Босяцкий Гомер (так назвал писателя один недоброжелательный критик) и сам на какое-то время попадает под обаяние созданного им типа. Образ бывшего босяка, взявшегося за перо, вскоре превращается в горьковскую маску (или привычную роль), которую с восторгом воспринимает публика. Его привычной одеждой становятся темная рубашка русского покроя, длинное пальто или крылатка, сапоги с высокими голенищами. Людей, подражающих Горькому в костюме (а среди них были писатель Леонид Андреев и знаменитый певец, земляк Горького, Ф. И. Шаляпин) называют подмаксимовиками.

Но мода на писателя быстро вышла за пределы интеллигентского круга. «Когда слава Горького выросла до огромных размеров, имя его стало употребляться как нарицательное имя: всех босяков, называли «Максимами Горькими», товаро-пассажирские поезда железных дорог с вагонами 4-го класса так же получили название «Максим Горький…» – вспоминал Н. Д. Телешов («Записки писателя», 1943).

Новыми казались не только горьковский герой-босяк, отождествляемый с автором, и пафос отрицания, совпадающий то с марксистской, то с ницшеанской идеологией, но и стиль горьковских рассказов. И. Бабель, новатор советской прозы 1920-х годов, всю жизнь считавший Горького своим учителем и покровителем, в ранней статье «Одесса» (1916) утверждал, что «в русской литературе еще не было настоящего радостного, ясного описания солнца». Солнечный пейзаж – яркий, красочный, эффектный, праздничный, нарядный – появился только теперь. «Первым человеком, заговорившим в русской книге о солнце, заговорившим восторженно и страстно, – был Горький. Горький – предтеча и самый сильный в наше время».

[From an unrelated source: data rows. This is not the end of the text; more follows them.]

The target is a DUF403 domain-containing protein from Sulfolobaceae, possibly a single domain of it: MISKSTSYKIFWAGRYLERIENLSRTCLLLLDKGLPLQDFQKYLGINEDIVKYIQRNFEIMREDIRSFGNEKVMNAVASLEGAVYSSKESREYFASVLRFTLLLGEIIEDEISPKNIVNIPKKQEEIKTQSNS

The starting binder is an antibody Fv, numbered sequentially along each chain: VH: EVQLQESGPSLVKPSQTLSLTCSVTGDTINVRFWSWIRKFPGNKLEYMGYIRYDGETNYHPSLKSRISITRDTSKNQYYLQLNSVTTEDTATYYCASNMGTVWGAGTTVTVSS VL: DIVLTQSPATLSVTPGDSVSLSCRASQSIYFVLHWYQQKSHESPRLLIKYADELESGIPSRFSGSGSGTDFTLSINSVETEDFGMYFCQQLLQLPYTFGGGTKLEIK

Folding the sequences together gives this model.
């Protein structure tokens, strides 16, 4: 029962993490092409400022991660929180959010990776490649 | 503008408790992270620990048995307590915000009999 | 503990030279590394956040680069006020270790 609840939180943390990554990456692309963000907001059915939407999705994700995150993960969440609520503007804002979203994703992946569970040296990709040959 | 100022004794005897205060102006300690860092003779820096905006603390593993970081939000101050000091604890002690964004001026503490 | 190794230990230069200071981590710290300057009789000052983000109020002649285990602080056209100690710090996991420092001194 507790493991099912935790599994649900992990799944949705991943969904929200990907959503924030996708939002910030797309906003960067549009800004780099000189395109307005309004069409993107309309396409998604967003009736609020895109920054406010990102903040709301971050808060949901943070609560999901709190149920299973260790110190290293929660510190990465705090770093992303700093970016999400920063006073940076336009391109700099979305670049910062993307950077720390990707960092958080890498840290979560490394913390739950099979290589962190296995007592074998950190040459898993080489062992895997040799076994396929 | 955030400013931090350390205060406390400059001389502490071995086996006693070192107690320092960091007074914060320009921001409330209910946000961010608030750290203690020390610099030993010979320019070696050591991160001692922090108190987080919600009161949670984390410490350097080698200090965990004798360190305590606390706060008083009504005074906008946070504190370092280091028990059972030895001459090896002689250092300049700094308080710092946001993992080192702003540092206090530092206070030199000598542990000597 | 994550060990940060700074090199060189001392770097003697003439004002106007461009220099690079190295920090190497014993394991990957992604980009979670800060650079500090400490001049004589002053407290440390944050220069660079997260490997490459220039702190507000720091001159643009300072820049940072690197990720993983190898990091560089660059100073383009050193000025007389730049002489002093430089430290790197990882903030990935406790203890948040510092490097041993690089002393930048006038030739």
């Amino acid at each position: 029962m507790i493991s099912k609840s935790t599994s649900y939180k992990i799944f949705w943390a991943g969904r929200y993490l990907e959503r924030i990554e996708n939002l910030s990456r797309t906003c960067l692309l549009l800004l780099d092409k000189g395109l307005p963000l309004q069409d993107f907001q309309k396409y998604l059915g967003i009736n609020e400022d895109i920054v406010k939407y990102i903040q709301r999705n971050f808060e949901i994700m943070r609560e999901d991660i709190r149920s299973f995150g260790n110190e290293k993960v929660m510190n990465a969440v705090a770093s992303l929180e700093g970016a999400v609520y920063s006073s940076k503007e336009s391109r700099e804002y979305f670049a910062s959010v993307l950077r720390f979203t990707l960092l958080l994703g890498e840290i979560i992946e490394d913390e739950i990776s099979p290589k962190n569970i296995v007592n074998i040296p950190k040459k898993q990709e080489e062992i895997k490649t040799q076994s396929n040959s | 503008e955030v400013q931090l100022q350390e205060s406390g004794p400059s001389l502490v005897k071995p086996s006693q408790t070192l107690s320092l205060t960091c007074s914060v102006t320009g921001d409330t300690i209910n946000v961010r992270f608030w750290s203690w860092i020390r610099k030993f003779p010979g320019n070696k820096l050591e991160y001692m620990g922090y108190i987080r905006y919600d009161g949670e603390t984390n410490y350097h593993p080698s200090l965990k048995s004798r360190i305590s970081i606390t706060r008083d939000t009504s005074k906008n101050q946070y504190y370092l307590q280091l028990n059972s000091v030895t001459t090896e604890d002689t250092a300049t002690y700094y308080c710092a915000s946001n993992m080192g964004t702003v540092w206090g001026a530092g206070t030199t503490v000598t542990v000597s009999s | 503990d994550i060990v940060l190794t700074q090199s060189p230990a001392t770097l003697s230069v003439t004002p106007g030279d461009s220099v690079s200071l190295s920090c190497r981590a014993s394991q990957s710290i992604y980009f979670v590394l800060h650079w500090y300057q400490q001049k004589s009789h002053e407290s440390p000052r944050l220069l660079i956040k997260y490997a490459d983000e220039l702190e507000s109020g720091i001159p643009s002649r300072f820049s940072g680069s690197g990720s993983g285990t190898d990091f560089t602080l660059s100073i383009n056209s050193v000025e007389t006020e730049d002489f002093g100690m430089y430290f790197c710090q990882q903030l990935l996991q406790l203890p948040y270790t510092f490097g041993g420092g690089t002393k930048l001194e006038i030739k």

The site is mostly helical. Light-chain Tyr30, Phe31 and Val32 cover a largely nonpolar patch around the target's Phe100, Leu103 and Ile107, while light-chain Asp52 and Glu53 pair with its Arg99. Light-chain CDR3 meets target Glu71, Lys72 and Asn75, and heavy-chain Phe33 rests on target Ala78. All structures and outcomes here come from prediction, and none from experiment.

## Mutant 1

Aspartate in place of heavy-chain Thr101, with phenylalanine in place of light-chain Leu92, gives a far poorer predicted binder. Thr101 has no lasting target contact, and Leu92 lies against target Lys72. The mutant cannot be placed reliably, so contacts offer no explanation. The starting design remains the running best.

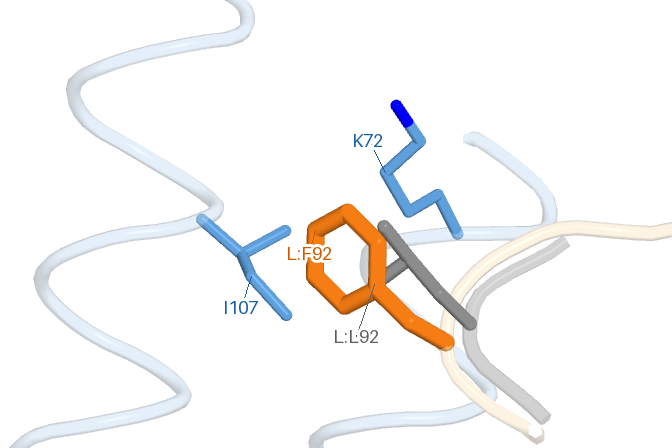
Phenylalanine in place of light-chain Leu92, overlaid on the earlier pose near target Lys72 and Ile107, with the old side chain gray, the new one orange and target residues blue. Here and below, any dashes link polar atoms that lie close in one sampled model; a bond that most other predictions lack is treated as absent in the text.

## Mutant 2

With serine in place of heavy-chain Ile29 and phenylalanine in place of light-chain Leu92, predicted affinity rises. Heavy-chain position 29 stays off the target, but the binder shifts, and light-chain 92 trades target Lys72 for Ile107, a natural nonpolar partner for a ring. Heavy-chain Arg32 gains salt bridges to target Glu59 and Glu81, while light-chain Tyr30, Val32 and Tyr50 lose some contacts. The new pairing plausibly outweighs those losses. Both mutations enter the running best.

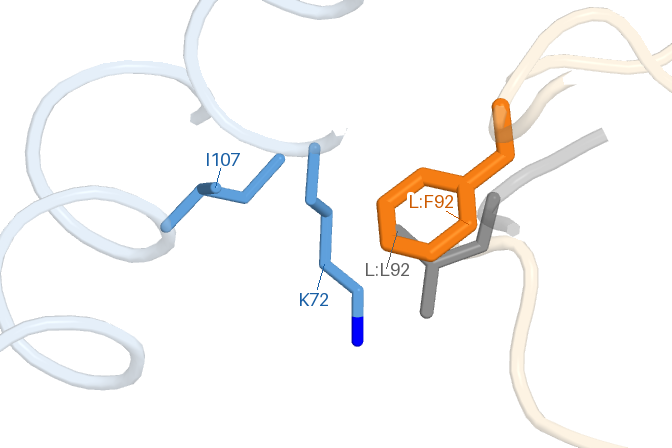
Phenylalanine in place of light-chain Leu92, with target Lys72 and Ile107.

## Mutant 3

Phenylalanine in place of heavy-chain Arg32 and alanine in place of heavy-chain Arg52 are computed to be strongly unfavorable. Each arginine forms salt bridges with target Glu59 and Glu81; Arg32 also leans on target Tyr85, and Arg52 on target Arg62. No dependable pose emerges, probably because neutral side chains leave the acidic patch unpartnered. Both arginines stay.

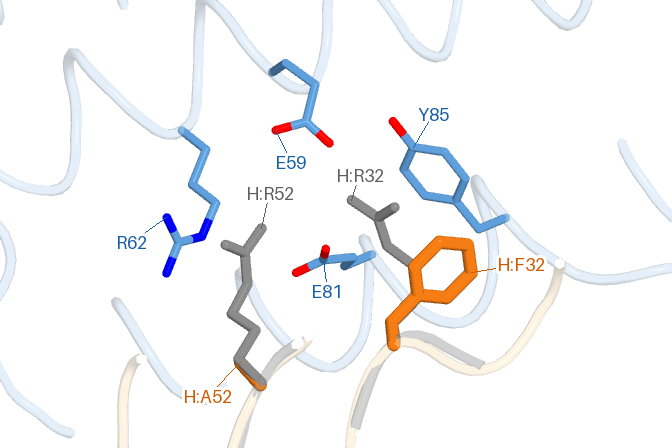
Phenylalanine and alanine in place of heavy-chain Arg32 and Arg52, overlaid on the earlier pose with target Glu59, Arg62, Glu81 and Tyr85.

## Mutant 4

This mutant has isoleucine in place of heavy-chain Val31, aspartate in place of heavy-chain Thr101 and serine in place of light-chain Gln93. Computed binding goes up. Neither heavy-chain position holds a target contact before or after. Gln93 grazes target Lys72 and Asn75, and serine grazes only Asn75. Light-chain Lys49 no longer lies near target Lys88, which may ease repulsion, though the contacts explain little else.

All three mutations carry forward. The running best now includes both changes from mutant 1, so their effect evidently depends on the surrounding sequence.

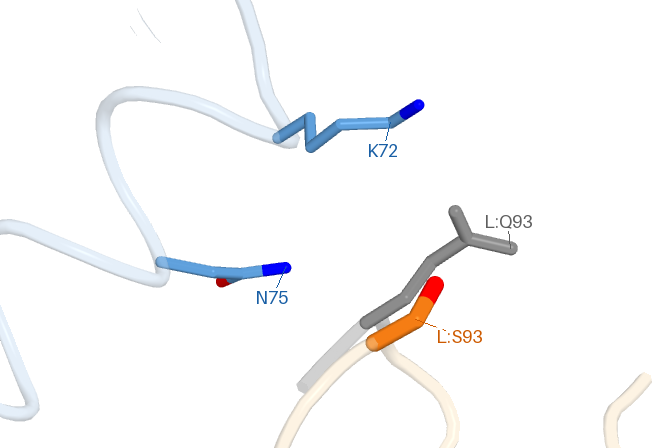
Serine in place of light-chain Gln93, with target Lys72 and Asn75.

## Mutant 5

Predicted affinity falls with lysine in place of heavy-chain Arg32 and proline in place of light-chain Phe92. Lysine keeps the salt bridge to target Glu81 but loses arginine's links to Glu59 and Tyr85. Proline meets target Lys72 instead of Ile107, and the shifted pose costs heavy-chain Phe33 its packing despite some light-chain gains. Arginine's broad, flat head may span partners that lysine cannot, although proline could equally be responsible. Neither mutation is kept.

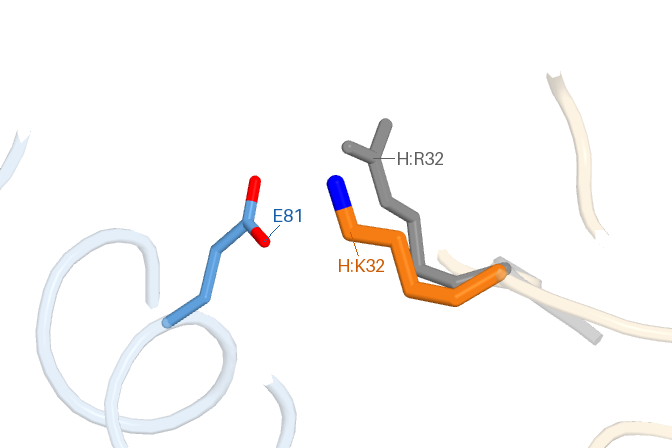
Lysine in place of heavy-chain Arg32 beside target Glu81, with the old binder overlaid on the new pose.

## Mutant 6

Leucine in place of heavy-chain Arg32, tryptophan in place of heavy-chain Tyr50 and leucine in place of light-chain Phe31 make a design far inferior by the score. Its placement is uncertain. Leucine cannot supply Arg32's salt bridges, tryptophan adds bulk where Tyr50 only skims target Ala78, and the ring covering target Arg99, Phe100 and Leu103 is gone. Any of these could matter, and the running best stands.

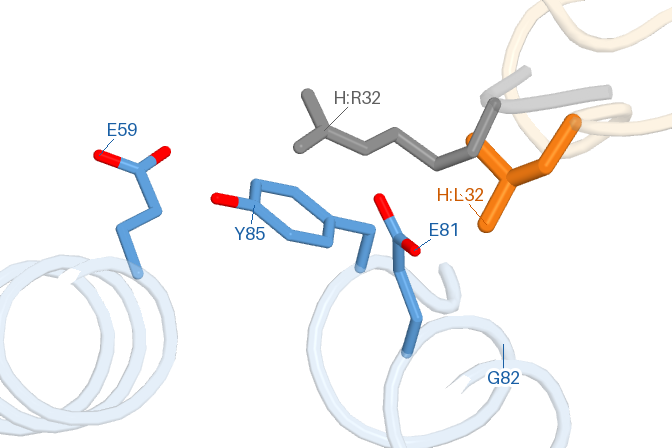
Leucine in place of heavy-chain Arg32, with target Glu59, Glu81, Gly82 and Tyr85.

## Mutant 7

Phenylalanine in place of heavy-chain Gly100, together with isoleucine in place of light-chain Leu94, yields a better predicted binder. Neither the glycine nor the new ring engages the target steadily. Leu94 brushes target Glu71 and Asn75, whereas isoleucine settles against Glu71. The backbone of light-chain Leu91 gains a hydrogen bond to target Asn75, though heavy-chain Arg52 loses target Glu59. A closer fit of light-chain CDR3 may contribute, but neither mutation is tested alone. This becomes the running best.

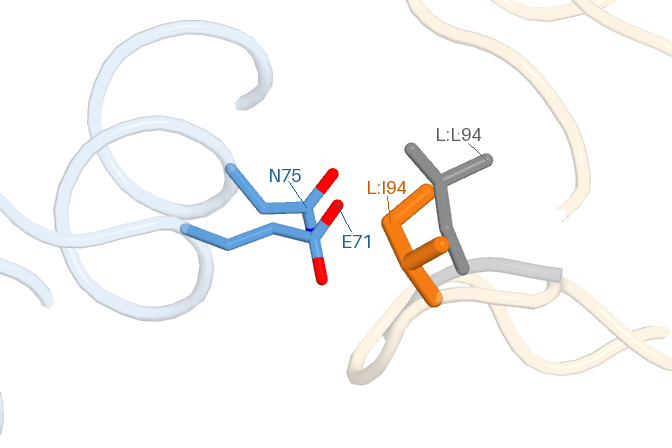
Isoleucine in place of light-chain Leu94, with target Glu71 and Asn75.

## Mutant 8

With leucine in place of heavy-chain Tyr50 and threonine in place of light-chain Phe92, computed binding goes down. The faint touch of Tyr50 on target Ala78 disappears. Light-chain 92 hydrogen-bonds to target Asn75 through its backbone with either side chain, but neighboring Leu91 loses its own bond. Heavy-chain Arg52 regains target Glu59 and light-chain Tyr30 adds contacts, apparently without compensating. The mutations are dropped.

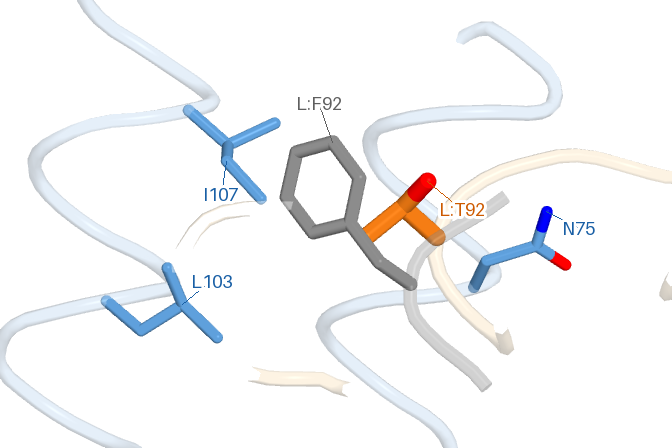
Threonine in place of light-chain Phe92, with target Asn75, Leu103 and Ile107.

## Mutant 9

Далеко не все современники были в таком же восторге от горьковского природоописания. Бунину, ревнителю классической традиции, этот стиль казался вычурным, неправдоподобным, безвкусным. Достаточно критически относился к ранним горьковским рассказам и Чехов, предпочитая им бытовую, очерковую «Ярмарку в Голтве». Но многочисленные метафоры, послушно выстраивающиеся в ряды и постоянно переходящие в олицетворения, энергия нанизывания все новых и новых слов – заражали читателя, уже отвыкшего после Толстого и Чехова от пышной стилистики романтического повествования.

«Лодка помчалась снова, бесшумно и легко вертясь среди судов… Вдруг она вырвалась из их толпы, и море – бесконечное, могучее – развернулось перед ними, уходя в синюю даль, где из вод его вздымались в небо горы облаков – лилово-сизых, с желтыми пуховыми каймами по краям, зеленоватых, цвета морской воды и тех скучных, свинцовых туч, что бросают от себя такие тоскливые, тяжелые тени. Облака ползли медленно, то сливаясь, то обгоняя друг друга, мешали свои цвета и формы, поглощая сами себя и вновь возникая в новых очертаниях, величественные и угрюмые… Что-то роковое было в этом медленном движении бездушных масс. Казалось, что там, на краю моря, их бесконечно много и они всегда будут так равнодушно всползать на небо, задавшись злой целью не позволять ему никогда больше блестеть над сонным морем миллионами своих золотых очей – разноцветных звезд, живых и мечтательно сияющих, возбуждая высокие желания в людях, которым дорог их чистый блеск» («Челкаш», 1894).

Своими первыми книгами Горький ответил на многочисленные ожидания. Перед ним открывалось множество дорог. За десятилетие превратившись из нижегородского босяка в знаменитого писателя, в начале века он сделал выбор, который предопределил следующие повороты его фантастической судьбы.